■ **WHAT YOU ARE ASKED TO DO**: Using the data below, set down every line from the one containing "Engineer: Suppose the" through the one containing "Analyst: No, it is predicted to be", inclusive and unchanged. Pictures are to be skipped.

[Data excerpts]
= Beginning of Section =
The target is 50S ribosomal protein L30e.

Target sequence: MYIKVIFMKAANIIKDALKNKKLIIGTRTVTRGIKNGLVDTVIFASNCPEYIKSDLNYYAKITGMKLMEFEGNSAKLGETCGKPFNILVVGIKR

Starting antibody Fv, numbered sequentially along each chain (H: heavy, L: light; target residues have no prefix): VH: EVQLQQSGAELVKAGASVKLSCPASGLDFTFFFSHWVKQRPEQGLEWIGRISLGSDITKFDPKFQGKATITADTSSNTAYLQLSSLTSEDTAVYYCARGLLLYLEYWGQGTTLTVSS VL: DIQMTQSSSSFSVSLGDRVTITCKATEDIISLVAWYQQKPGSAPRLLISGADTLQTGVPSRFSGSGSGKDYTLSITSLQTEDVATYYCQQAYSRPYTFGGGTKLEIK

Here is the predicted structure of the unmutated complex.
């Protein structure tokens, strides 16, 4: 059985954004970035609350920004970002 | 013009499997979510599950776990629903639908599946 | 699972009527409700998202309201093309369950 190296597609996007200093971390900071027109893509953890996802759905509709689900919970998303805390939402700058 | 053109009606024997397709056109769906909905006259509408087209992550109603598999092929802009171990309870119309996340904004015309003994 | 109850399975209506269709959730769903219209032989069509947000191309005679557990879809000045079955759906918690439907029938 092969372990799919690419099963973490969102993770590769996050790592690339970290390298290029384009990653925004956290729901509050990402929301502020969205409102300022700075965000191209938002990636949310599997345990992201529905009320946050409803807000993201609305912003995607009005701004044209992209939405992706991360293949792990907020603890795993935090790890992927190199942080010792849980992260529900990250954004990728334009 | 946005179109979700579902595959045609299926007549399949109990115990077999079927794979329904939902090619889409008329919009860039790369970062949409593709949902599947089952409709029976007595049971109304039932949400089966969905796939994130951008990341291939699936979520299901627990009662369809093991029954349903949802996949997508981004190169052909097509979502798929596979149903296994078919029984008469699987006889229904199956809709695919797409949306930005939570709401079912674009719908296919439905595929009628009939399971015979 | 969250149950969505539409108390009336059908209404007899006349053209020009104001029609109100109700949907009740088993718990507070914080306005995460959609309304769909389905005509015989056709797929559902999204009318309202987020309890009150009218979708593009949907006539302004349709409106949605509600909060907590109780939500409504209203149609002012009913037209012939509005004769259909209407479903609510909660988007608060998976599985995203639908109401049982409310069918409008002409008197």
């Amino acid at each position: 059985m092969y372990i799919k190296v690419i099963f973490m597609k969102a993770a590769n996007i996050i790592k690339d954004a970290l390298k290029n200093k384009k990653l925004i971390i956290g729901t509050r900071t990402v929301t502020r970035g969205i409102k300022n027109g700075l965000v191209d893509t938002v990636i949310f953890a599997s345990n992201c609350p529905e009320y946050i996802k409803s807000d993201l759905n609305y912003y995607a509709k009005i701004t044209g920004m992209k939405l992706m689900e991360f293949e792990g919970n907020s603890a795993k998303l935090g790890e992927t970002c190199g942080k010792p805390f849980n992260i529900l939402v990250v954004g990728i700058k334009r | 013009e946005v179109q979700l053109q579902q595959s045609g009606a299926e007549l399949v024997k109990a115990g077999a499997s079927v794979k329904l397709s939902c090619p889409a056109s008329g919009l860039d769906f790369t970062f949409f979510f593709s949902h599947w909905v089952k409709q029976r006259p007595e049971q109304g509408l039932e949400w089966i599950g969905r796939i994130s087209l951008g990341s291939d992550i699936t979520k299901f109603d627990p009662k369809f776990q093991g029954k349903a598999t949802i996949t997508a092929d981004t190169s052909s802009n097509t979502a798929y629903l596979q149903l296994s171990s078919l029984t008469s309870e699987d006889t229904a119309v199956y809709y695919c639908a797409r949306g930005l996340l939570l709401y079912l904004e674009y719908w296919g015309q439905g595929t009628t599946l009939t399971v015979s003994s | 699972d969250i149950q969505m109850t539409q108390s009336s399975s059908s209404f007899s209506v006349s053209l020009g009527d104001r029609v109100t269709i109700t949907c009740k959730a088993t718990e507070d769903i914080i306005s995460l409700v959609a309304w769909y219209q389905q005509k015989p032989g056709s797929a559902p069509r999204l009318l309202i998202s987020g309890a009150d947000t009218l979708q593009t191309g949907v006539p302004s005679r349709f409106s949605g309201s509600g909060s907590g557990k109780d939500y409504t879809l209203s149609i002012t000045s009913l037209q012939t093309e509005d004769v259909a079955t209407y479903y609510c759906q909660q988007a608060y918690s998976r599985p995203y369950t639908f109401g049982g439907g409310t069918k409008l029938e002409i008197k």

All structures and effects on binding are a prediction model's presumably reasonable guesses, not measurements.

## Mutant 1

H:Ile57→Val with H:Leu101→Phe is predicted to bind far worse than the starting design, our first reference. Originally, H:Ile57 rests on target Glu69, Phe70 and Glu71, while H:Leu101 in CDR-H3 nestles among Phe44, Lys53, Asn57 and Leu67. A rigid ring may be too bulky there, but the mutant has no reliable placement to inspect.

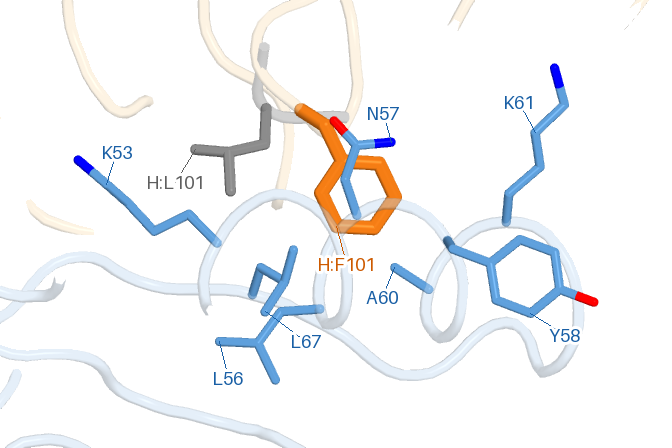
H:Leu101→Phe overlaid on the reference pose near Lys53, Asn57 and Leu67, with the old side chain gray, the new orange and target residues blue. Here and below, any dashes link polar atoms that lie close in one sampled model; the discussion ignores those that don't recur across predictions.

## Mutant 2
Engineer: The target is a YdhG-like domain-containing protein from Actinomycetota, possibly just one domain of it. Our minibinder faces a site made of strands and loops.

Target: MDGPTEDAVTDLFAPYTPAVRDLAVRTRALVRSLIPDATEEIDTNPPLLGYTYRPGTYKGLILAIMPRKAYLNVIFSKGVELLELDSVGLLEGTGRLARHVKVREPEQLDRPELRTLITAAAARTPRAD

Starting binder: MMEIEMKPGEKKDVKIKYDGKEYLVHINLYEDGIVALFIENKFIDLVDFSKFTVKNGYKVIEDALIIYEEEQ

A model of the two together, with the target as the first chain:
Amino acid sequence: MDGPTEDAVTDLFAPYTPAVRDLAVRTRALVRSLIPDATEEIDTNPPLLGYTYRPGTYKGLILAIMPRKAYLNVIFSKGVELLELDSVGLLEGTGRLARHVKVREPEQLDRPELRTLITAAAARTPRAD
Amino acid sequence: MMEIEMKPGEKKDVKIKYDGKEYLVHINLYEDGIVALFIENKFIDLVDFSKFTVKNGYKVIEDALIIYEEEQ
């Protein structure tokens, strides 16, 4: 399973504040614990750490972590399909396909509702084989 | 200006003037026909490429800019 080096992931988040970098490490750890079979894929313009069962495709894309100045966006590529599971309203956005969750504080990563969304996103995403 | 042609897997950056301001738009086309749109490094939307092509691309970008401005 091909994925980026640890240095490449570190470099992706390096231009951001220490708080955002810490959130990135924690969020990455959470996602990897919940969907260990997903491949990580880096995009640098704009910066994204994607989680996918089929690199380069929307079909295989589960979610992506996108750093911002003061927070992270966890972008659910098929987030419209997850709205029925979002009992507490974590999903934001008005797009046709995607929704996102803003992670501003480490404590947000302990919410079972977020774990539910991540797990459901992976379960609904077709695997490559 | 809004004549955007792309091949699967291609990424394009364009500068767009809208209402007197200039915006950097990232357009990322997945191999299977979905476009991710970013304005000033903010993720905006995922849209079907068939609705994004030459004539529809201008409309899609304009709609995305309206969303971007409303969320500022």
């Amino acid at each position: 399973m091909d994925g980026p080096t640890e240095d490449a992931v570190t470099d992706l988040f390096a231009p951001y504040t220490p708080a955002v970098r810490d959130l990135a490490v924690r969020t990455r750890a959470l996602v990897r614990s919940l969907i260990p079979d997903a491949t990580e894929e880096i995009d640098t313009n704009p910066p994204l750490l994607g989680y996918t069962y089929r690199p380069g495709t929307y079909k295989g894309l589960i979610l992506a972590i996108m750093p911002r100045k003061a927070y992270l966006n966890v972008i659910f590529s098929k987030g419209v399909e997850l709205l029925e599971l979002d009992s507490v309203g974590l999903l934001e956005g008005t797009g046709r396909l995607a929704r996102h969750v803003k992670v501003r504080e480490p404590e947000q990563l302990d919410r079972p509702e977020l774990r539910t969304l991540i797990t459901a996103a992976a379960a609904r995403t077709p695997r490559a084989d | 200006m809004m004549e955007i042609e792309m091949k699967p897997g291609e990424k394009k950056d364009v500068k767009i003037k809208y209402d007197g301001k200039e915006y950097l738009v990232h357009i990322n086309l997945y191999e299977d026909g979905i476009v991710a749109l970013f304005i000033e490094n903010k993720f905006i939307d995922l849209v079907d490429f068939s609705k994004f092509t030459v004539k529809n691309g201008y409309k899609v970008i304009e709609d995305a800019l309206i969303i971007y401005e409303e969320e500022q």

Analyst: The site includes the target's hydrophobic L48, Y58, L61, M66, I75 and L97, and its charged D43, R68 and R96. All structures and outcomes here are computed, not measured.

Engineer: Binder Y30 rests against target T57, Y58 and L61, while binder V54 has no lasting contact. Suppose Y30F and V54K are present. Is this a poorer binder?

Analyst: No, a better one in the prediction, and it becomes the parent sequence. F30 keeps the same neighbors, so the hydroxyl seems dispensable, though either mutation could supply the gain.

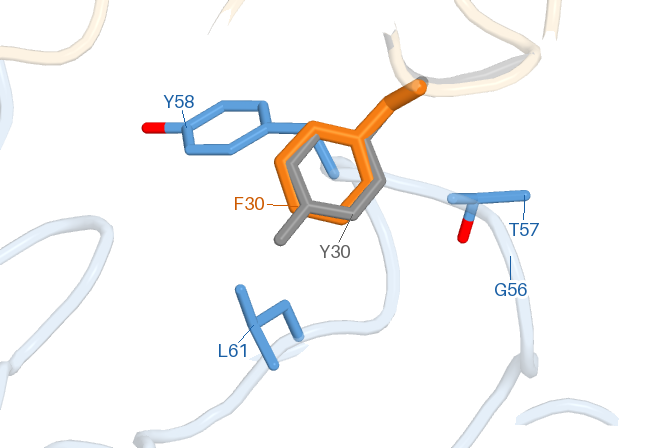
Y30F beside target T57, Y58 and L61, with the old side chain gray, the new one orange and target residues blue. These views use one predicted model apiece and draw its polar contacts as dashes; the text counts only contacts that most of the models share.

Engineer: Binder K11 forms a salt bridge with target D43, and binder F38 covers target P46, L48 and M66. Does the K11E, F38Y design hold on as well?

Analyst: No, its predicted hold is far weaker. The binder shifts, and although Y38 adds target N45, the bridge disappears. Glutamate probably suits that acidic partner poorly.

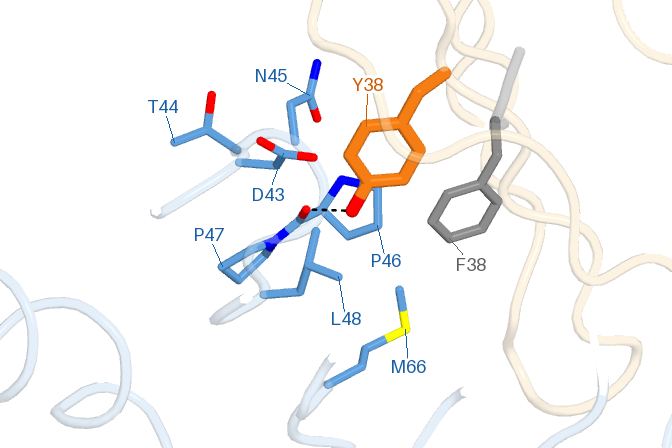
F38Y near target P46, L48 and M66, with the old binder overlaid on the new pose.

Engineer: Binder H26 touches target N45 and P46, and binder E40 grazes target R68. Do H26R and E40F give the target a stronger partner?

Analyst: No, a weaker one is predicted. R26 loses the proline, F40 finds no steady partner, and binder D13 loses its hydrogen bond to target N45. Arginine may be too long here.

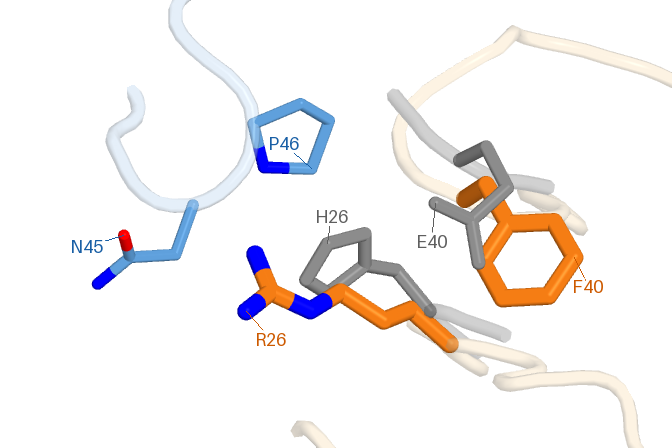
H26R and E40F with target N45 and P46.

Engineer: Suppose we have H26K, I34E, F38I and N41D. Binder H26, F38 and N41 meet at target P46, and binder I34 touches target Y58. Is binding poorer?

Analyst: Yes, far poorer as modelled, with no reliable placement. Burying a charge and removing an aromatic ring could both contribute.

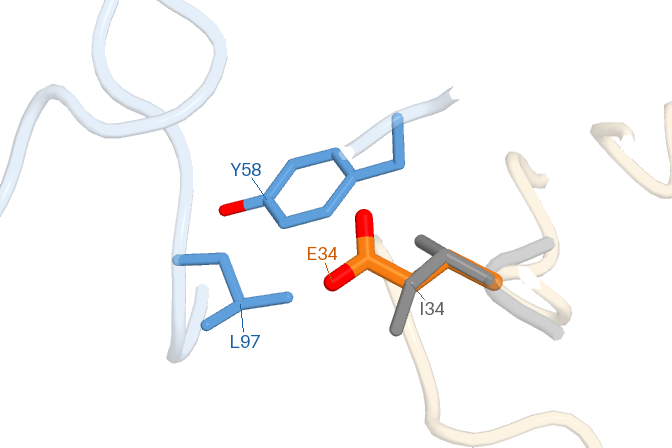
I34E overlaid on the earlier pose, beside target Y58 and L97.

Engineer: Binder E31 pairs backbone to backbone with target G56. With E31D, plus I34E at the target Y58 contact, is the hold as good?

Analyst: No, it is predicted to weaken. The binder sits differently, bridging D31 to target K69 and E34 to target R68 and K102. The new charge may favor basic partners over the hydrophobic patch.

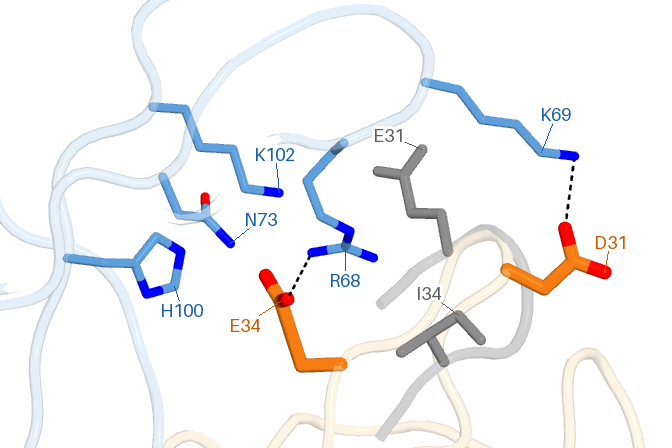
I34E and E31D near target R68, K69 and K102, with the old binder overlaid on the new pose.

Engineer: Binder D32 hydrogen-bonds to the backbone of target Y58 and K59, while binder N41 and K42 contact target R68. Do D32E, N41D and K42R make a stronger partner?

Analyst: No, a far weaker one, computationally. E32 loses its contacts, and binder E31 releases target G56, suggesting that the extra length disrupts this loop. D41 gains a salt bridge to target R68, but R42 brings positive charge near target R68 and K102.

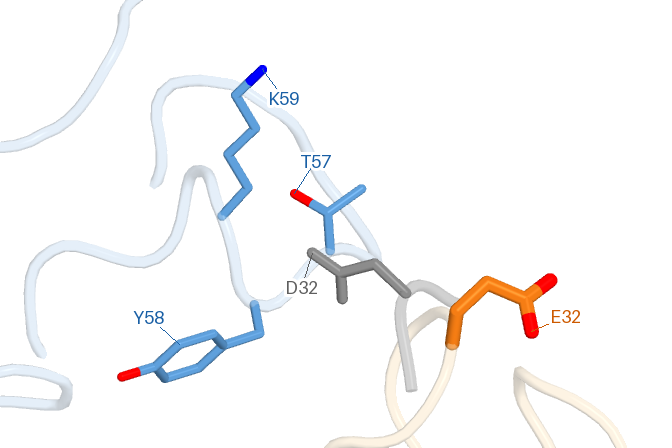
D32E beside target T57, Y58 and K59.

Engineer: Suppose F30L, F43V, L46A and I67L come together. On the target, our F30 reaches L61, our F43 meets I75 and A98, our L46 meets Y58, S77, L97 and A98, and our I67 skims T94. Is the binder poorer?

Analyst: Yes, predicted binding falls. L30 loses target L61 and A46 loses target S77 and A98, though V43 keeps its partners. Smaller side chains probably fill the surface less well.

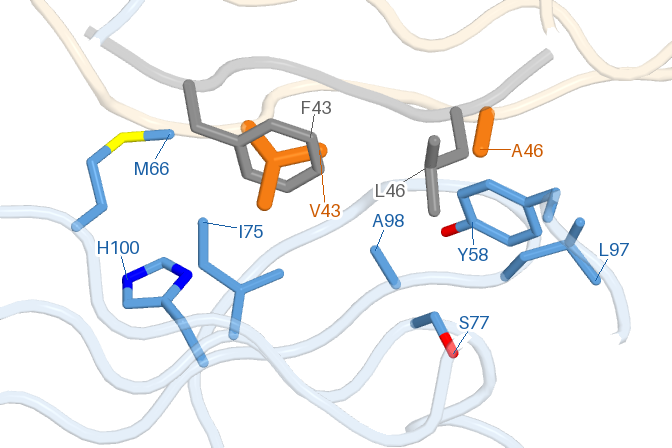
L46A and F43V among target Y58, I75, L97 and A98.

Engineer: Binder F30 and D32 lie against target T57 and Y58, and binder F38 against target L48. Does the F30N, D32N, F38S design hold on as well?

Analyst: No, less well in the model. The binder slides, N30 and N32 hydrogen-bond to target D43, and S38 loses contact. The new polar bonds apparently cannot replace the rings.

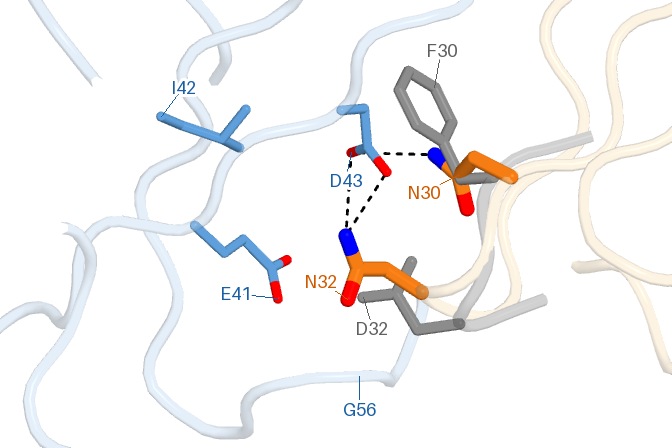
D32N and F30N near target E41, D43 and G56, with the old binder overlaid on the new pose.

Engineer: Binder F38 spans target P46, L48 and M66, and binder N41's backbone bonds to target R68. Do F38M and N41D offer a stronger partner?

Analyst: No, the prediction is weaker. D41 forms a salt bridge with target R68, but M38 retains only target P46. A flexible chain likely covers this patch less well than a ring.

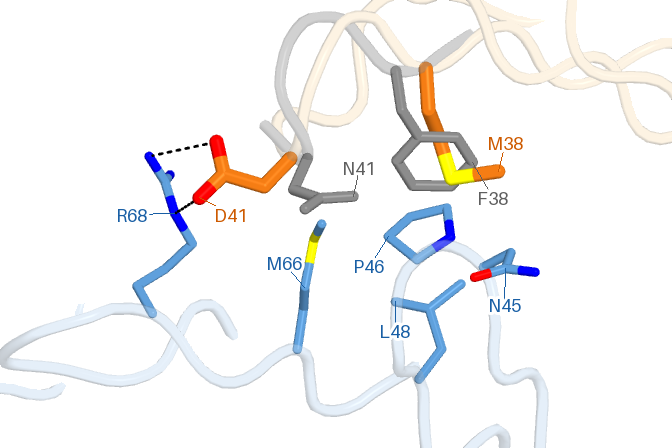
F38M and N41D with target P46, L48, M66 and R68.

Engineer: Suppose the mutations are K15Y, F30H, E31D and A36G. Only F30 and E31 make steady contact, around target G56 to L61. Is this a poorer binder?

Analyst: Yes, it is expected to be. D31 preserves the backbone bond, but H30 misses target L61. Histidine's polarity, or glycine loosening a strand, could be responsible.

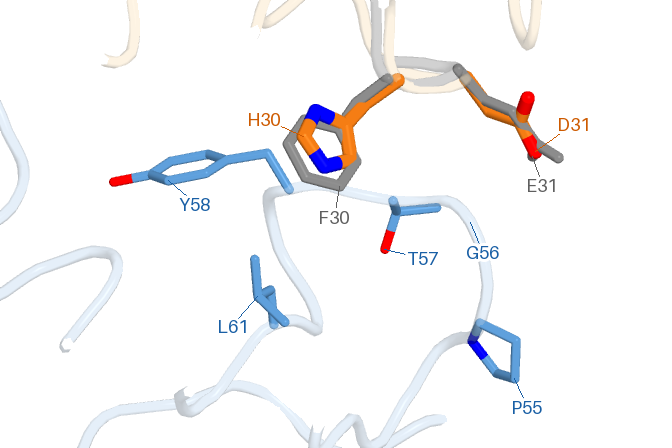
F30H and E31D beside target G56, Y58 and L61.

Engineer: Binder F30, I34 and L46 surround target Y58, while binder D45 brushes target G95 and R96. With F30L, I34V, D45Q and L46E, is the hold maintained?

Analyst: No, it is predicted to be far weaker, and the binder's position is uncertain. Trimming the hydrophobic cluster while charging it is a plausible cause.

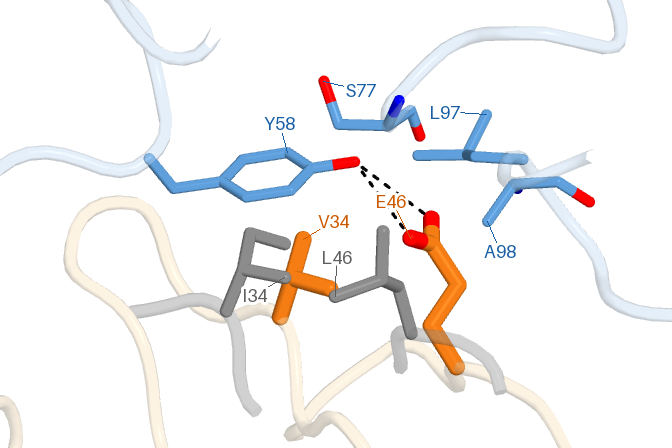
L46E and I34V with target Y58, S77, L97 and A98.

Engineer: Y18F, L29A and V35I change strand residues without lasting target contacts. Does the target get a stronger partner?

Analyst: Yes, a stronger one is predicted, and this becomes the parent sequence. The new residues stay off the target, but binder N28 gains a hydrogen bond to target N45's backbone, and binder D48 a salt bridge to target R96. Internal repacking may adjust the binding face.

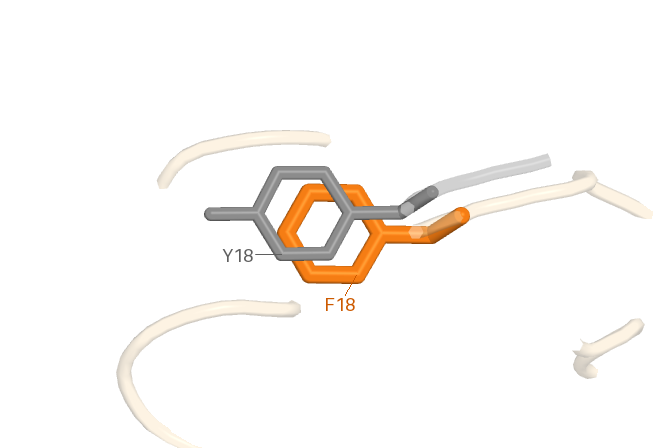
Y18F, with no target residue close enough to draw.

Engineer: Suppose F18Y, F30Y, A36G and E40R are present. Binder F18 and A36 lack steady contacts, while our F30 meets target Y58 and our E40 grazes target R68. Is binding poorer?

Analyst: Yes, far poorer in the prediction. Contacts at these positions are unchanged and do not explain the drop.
= End of Section =
■ **SOLUTION TO THIS TASK**:
Engineer: Suppose the mutations are K15Y, F30H, E31D and A36G. Only F30 and E31 make steady contact, around target G56 to L61. Is this a poorer binder?

Analyst: Yes, it is expected to be. D31 preserves the backbone bond, but H30 misses target L61. Histidine's polarity, or glycine loosening a strand, could be responsible.

F30H and E31D beside target G56, Y58 and L61.

Engineer: Binder F30, I34 and L46 surround target Y58, while binder D45 brushes target G95 and R96. With F30L, I34V, D45Q and L46E, is the hold maintained?

Analyst: No, it is predicted to be far weaker, and the binder's position is uncertain. Trimming the hydrophobic cluster while charging it is a plausible cause.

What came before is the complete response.